The task:
Give back only the lines in the records below from the one with "## Variant 4" to the one with "## Variant 7", both inclusive, word for word.

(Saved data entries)
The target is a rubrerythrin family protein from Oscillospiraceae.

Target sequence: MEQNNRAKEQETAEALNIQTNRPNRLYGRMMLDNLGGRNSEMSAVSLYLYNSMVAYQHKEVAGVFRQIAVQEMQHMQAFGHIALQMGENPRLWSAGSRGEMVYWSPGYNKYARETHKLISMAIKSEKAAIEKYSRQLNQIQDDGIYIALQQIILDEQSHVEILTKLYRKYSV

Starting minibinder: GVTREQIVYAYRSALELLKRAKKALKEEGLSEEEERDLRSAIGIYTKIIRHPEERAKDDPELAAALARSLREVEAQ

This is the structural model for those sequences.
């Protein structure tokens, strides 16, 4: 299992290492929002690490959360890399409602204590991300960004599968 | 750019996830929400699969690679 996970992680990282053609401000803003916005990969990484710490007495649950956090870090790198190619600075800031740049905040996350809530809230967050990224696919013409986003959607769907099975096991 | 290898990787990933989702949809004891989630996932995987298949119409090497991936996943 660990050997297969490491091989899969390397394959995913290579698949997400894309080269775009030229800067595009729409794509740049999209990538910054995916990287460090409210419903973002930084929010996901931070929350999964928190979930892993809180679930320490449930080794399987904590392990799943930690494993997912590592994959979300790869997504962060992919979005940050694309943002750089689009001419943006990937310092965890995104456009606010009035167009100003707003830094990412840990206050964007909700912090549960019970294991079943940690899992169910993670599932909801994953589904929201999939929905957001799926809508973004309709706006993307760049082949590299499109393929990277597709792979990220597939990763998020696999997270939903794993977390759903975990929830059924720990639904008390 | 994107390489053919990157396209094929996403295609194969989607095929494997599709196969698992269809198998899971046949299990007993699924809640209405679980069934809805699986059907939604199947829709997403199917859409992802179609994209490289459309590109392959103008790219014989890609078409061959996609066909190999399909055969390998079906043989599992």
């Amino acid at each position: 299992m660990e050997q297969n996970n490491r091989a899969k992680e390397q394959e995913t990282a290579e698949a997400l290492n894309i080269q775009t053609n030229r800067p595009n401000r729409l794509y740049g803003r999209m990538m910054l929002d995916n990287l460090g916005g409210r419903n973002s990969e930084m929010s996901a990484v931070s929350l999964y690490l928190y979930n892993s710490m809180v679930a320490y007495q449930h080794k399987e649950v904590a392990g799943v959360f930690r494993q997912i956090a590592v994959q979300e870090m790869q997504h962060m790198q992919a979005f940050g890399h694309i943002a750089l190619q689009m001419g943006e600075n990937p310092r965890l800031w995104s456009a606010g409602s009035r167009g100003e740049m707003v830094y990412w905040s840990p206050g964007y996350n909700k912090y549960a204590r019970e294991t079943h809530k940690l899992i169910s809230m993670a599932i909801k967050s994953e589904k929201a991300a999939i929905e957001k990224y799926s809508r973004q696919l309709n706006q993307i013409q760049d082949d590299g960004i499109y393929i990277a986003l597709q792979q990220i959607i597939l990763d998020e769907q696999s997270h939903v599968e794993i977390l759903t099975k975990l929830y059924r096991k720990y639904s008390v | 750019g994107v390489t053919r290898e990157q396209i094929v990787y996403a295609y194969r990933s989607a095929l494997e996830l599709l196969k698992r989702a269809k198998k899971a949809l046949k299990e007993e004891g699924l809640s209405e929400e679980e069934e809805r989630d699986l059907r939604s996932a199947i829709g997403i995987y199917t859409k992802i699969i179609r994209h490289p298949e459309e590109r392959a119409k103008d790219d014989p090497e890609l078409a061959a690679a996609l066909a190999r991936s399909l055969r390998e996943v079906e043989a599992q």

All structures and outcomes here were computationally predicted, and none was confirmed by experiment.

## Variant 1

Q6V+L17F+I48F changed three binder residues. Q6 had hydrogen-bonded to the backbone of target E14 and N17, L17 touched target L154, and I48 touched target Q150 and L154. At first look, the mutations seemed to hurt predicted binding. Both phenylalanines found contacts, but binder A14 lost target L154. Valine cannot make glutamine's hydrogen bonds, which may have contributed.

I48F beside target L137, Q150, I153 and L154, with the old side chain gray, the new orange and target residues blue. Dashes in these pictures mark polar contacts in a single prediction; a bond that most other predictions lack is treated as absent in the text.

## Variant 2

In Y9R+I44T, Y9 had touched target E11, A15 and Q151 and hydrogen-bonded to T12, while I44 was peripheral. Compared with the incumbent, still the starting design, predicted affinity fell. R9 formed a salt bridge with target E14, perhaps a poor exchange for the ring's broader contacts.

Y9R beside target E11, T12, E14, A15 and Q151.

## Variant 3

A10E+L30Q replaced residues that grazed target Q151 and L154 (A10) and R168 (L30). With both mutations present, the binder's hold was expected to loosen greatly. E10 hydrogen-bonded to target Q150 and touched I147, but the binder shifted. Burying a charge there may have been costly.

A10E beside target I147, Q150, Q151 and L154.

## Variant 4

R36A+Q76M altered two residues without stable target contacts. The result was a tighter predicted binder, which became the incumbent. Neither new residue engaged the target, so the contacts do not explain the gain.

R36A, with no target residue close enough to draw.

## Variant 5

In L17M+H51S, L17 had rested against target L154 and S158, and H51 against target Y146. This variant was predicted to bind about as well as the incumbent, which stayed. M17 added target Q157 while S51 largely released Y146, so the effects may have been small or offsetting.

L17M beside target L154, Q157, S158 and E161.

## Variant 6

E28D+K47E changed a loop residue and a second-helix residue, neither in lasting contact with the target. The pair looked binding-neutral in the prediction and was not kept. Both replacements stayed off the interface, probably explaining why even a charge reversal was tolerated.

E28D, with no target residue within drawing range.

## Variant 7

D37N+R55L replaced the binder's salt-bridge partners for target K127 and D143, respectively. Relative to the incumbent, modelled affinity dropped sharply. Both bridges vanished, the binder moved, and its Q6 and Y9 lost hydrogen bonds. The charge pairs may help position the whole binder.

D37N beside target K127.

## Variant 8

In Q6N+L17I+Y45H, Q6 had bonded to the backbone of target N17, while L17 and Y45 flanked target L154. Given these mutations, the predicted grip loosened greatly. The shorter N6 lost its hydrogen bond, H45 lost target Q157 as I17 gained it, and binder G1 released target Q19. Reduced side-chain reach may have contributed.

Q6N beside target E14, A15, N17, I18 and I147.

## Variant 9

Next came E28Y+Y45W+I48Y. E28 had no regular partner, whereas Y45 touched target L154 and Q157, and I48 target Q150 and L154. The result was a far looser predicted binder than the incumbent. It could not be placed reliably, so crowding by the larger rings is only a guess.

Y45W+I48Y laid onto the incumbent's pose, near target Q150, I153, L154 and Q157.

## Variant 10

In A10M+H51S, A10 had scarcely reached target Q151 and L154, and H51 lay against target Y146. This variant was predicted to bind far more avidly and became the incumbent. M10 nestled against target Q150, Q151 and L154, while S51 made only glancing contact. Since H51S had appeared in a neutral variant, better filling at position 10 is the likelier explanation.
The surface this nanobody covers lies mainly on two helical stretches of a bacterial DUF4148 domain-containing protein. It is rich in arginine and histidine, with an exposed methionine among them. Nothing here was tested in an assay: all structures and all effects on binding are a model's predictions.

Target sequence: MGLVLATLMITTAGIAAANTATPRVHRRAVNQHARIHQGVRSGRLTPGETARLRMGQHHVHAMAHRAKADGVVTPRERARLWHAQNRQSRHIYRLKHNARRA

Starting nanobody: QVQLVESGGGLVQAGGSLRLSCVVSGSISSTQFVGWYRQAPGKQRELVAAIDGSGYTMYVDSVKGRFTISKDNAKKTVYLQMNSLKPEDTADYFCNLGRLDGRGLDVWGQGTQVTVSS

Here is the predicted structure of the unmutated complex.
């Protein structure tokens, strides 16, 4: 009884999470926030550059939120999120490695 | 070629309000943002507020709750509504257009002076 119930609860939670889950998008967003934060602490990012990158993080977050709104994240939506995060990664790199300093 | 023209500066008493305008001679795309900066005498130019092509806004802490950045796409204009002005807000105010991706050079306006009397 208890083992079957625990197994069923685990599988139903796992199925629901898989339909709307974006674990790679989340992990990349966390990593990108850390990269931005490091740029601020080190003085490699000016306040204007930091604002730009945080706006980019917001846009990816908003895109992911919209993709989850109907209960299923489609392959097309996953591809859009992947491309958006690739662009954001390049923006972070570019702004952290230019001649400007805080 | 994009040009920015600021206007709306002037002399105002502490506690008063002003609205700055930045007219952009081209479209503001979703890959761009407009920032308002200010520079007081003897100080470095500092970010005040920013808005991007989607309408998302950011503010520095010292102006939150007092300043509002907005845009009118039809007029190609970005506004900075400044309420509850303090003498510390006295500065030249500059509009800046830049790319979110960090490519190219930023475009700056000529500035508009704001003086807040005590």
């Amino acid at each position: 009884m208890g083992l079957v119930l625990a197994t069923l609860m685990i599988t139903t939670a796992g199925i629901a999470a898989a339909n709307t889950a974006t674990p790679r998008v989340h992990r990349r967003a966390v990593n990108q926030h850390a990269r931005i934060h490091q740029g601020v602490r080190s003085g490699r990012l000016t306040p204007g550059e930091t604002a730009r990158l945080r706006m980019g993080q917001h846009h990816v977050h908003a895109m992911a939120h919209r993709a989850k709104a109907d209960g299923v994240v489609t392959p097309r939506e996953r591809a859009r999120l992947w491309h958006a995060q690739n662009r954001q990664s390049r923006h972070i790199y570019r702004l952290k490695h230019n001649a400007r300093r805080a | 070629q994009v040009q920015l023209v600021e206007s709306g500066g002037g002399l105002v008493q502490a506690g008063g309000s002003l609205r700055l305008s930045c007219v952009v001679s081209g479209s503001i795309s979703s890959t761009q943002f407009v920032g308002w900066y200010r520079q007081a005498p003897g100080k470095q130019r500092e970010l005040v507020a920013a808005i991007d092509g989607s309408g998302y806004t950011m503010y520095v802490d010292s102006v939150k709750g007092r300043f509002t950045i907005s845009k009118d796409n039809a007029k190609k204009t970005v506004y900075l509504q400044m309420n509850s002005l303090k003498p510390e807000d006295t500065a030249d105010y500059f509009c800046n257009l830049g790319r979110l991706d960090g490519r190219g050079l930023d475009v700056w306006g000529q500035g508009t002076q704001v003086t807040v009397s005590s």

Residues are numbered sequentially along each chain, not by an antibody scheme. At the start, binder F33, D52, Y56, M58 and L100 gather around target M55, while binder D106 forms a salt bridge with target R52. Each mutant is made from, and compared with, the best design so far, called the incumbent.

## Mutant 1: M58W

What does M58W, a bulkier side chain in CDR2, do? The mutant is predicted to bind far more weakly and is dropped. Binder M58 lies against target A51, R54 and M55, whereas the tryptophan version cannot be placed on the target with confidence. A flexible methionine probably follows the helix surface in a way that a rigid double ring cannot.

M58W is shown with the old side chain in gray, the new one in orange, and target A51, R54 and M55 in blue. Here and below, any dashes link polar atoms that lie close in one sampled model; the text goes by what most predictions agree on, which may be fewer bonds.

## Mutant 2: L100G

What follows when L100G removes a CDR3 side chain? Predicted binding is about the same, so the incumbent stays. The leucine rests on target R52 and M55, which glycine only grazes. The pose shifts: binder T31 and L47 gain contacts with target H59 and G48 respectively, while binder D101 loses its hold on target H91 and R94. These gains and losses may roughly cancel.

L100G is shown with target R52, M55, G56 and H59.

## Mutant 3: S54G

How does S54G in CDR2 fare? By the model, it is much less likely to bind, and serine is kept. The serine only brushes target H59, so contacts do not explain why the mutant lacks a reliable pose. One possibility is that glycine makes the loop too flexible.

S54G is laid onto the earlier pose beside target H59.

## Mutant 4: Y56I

Response to this task:
## Variant 4

R36A+Q76M altered two residues without stable target contacts. The result was a tighter predicted binder, which became the incumbent. Neither new residue engaged the target, so the contacts do not explain the gain.

R36A, with no target residue close enough to draw.

## Variant 5

In L17M+H51S, L17 had rested against target L154 and S158, and H51 against target Y146. This variant was predicted to bind about as well as the incumbent, which stayed. M17 added target Q157 while S51 largely released Y146, so the effects may have been small or offsetting.

L17M beside target L154, Q157, S158 and E161.

## Variant 6

E28D+K47E changed a loop residue and a second-helix residue, neither in lasting contact with the target. The pair looked binding-neutral in the prediction and was not kept. Both replacements stayed off the interface, probably explaining why even a charge reversal was tolerated.

E28D, with no target residue within drawing range.

## Variant 7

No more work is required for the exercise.